Ayant déjà fait des démarches auprès de la Cour supérieure du Québec dans un dossier où la Société de l’assurance automobile du Québec (SAAQ) lui avait caché des papiers, Me Bellemare rappelle aux victimes de ne jamais se fier aux documents et aux dossiers personnels que leur fournissent la CSST ou la SAAQ. «Curieusement, il arrive parfois que des rapports soient incomplets ou totalement manquants», soutient Me Bellemare en indiquant que M. Ladouceur a bien fait de demander d’avoir accès à son dossier médial du CLSC.
Ruiné
Il indique que M. Ladouceur pourrait maintenant songer à entreprendre un recours en responsabilité civile, mais que la barre risque d’être haute, car la loi prévoit une clause d’immunité en faveur de la CSST.

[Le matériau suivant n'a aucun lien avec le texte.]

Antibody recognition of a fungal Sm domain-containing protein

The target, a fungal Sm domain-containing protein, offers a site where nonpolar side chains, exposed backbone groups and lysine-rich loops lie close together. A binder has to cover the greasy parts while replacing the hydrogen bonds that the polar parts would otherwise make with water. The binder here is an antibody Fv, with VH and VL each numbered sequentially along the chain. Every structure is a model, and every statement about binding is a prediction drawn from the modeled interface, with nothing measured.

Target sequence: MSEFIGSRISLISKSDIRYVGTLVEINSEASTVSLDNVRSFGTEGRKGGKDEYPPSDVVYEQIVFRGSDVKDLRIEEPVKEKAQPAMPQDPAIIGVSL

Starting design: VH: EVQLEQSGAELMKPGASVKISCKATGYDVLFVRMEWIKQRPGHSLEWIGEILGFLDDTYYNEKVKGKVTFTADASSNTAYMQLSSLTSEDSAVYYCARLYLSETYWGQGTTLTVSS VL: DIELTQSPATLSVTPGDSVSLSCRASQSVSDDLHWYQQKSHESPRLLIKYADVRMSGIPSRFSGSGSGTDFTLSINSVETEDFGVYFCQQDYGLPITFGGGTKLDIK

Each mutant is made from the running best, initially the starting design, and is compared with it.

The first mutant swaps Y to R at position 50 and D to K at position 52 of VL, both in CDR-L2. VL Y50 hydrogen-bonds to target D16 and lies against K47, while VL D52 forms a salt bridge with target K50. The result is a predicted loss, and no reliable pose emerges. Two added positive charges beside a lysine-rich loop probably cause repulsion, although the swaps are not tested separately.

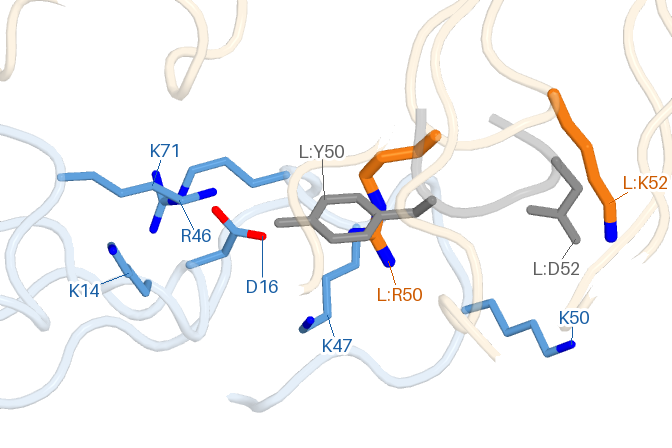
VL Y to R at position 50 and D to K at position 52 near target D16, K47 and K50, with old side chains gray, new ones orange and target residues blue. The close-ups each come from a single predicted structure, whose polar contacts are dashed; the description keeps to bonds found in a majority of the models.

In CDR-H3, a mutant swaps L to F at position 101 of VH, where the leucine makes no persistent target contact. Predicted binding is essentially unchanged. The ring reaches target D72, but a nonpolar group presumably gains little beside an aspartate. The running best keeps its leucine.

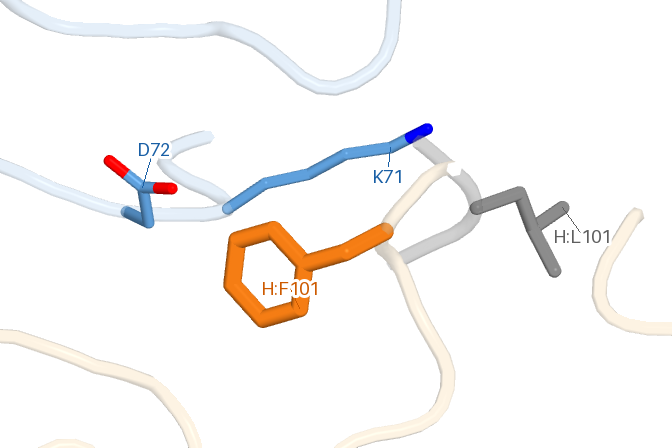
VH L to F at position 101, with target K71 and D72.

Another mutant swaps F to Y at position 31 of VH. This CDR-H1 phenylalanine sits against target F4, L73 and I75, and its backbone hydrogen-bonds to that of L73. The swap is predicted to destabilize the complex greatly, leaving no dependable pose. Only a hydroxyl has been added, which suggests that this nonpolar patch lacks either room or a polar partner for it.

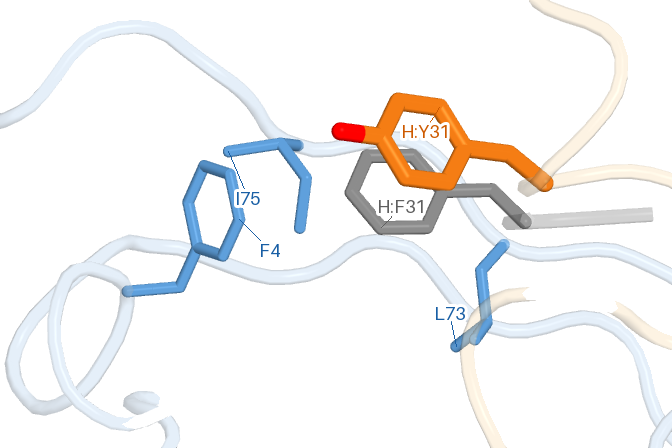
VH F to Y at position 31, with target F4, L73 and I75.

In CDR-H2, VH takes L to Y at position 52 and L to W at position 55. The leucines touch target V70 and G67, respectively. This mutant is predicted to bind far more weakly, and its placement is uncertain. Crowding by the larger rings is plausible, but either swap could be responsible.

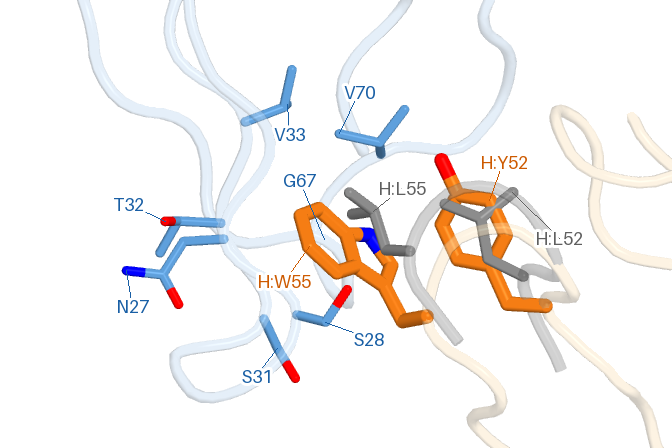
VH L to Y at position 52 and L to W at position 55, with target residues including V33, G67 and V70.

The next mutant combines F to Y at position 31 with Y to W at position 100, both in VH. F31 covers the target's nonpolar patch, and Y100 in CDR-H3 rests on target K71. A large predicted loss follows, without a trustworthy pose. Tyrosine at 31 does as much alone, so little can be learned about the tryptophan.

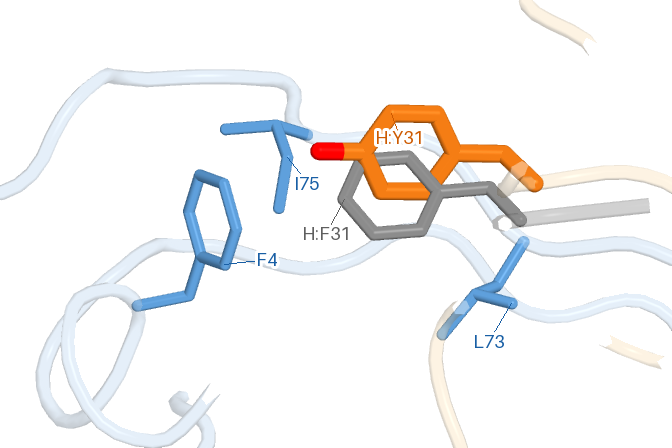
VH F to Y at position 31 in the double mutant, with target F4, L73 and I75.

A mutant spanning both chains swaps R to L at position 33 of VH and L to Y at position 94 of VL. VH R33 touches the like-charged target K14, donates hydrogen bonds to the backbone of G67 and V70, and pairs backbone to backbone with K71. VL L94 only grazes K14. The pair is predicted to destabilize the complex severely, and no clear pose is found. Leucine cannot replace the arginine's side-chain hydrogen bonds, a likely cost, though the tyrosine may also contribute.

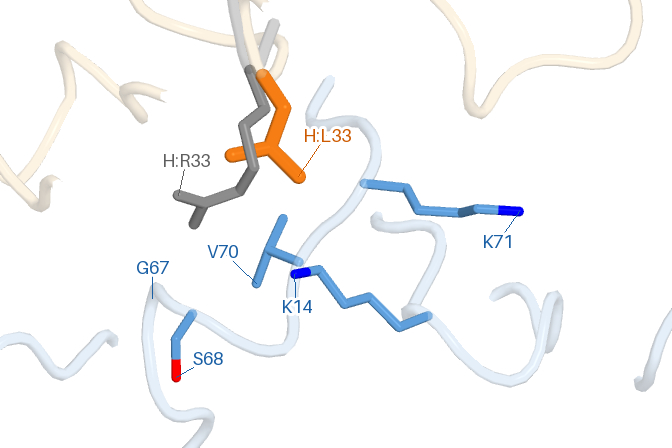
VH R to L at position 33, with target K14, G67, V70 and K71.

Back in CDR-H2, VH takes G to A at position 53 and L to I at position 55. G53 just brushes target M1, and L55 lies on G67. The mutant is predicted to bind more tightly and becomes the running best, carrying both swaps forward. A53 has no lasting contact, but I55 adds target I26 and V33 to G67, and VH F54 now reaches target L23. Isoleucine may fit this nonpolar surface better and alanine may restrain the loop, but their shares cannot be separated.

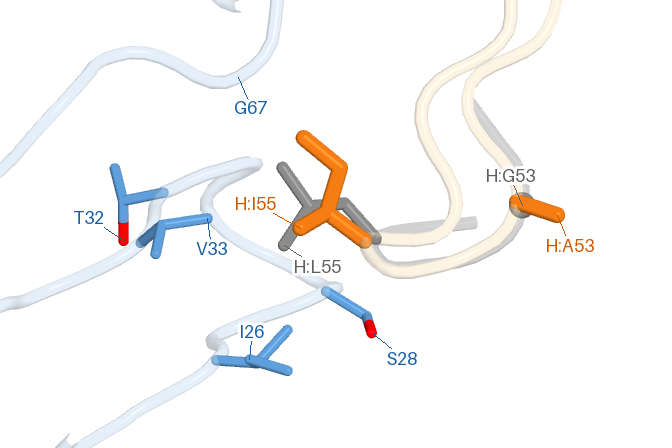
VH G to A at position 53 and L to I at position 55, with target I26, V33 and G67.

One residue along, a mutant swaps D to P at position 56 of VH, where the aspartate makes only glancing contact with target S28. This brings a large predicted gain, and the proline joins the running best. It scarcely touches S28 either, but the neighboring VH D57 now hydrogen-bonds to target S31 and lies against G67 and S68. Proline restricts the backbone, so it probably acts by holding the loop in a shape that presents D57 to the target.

Aujourd’hui, M. Ladouceur ne peut plus travailler en raison de la douleur persistante au dos. Il vit avec sa mère et n’a plus les moyens de payer un avocat qui pourrait l’aider à se défendre. Depuis qu’il a découvert des irrégularités dans son dossier, il s’est adressé deux fois à la Commission des lésions professionnelles (CLP). Lors des deux audiences, la CSST ne s’est pas présentée. Selon la CSST, M. Ladouceur a dépassé le délai pour faire appel dans son dossier. Une décision de la CLP confirme que le délai est effectivement dépassé, mais elle a été rendue avant que les irrégularités ne soient relevées.
L’Écho de Laval a demandé une entrevue avec le directeur régional de la CSST en décembre dernier. Cette dernière a été refusée sous prétexte que la CSST ne commente pas les dossiers des travailleurs.